Aku rasakan indahnya... Aku maknai rahasianya..
***
Sebuah fajar kan menerka hangat senyumnya...
Kenyataan tanpa batas menyumbui gradualitas fenomena...
Tanpa syarat, hanya dekapan tubuh tanpa organ...
Aku tak miliki mu, tapi aku bisa perbesar sejarah...
Dalam spiral utopia dan pendulum waktu...

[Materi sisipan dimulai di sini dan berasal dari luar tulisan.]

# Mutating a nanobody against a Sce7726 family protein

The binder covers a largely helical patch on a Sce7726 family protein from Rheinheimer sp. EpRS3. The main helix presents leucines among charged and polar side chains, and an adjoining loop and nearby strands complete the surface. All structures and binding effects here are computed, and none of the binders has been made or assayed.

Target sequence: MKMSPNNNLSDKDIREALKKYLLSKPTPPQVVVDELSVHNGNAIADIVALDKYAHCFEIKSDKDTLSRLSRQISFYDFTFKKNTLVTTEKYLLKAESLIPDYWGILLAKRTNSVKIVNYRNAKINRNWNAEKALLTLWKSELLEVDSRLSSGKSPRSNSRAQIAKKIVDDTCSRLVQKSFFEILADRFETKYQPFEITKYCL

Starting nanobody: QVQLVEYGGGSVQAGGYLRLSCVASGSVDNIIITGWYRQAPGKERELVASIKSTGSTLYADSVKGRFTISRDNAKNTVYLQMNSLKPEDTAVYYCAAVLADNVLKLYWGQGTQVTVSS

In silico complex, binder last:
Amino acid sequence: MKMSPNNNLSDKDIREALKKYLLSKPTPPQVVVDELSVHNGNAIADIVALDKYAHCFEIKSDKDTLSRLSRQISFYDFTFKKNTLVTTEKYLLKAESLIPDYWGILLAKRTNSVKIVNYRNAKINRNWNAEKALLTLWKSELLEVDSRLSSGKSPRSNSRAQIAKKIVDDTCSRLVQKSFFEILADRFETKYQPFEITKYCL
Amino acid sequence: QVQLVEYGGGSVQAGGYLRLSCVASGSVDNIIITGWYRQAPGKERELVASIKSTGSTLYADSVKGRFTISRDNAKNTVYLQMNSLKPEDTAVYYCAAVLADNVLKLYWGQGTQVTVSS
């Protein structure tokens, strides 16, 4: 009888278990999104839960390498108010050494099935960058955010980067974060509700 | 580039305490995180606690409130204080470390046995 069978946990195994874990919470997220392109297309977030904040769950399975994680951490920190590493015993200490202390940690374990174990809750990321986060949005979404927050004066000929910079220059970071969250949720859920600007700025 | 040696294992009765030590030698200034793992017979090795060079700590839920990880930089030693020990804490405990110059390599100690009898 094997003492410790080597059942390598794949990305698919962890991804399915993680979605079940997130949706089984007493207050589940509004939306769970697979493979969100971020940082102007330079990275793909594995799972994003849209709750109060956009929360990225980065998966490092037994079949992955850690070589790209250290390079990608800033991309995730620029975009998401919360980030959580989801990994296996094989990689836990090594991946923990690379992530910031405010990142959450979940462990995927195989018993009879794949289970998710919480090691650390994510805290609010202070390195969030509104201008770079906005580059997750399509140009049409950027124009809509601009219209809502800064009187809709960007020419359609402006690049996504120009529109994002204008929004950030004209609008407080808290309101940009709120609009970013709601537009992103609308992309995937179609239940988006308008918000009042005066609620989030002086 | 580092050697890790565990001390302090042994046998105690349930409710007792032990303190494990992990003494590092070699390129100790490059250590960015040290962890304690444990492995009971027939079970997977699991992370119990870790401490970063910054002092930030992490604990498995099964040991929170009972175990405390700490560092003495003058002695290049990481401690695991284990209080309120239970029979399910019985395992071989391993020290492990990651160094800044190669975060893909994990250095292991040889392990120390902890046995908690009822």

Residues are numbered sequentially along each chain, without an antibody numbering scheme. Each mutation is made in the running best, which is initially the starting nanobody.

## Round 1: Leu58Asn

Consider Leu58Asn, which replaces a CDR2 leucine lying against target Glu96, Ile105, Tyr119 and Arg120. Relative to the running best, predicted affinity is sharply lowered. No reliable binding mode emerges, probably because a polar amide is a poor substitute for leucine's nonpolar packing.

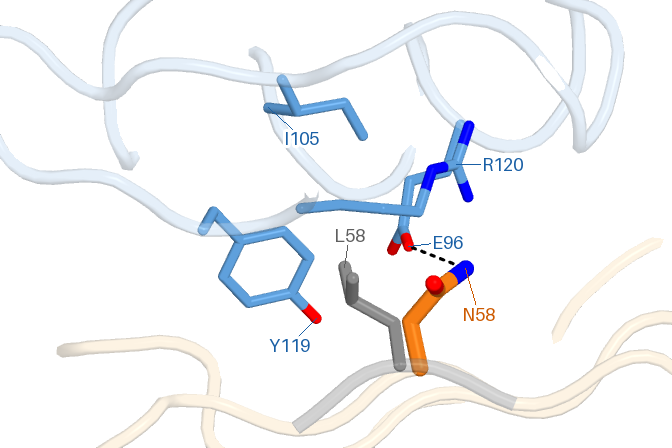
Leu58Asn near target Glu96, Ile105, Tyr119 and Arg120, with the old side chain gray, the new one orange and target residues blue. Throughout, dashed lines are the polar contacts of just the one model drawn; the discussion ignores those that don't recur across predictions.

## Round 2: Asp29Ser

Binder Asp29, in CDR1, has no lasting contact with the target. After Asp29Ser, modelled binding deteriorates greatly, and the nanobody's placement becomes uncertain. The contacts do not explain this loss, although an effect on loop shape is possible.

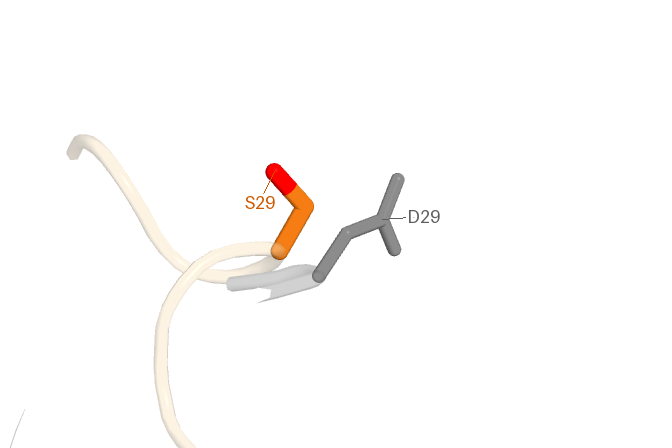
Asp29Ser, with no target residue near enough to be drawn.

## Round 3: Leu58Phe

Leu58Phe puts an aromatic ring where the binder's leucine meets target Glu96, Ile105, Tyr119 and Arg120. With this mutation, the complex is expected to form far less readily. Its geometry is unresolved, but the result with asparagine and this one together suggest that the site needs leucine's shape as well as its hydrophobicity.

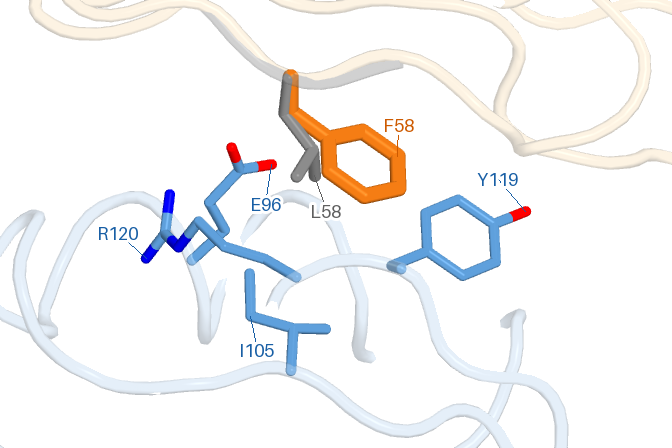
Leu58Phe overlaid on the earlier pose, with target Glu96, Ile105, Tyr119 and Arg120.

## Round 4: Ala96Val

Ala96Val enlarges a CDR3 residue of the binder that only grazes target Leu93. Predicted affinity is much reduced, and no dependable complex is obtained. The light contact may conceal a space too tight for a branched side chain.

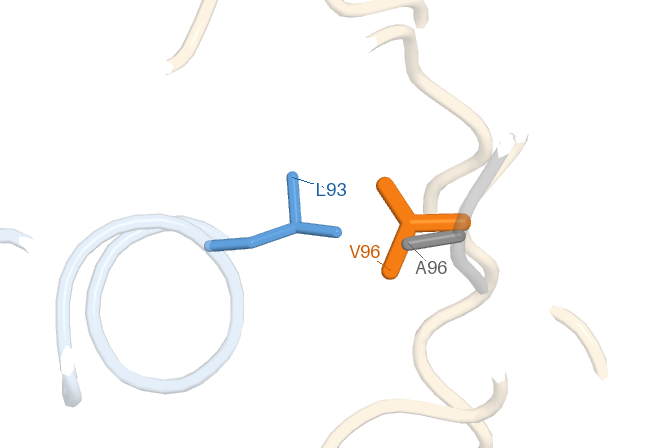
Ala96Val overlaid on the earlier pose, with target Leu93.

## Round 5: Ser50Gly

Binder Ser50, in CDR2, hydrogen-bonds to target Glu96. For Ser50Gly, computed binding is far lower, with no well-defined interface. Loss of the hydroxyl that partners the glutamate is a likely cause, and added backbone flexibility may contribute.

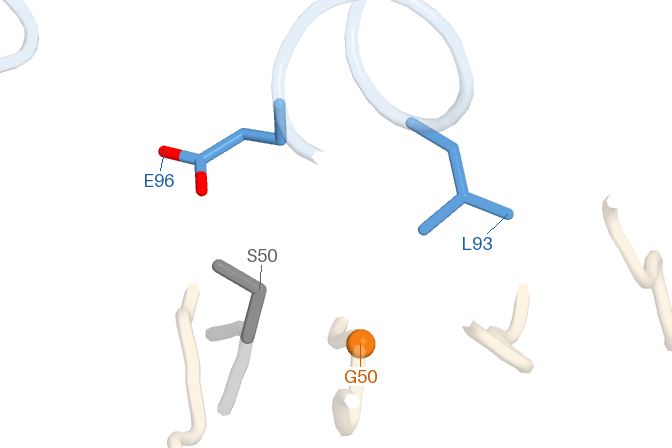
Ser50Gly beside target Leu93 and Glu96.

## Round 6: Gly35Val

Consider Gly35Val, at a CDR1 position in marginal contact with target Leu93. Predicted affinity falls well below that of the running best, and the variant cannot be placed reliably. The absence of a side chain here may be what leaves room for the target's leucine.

Mendendam ribuan petaka...
Menjarah makna cinta...
Mencumbui ribuan dusta...
Sepertiga malam adalah momen asketis...
Mendedah makna kesucian...
Mendekati pintu transenden...
Ego telah menjamah alur esoteris...
Biarkan berjelaga walau tanpa cahaya...
Titik sadar pun memacu, sebuah dimensi lain tanpa nafsu....
Itulah kedalaman dibalik kedangkalan...
Dihadap banalitas kuasa, dibalik keterbatasan nalar...
Itulah cinta tanpa hasrat penuh luka...
Didalam sekat kesadaran, diluar pekat alienasi...
Semuanya melebur di dalam sepi...
Didalam keteduhan nurani untuk senyum sang mentari pagi...
***
Lekat udara malam menjajah nalar kuasa...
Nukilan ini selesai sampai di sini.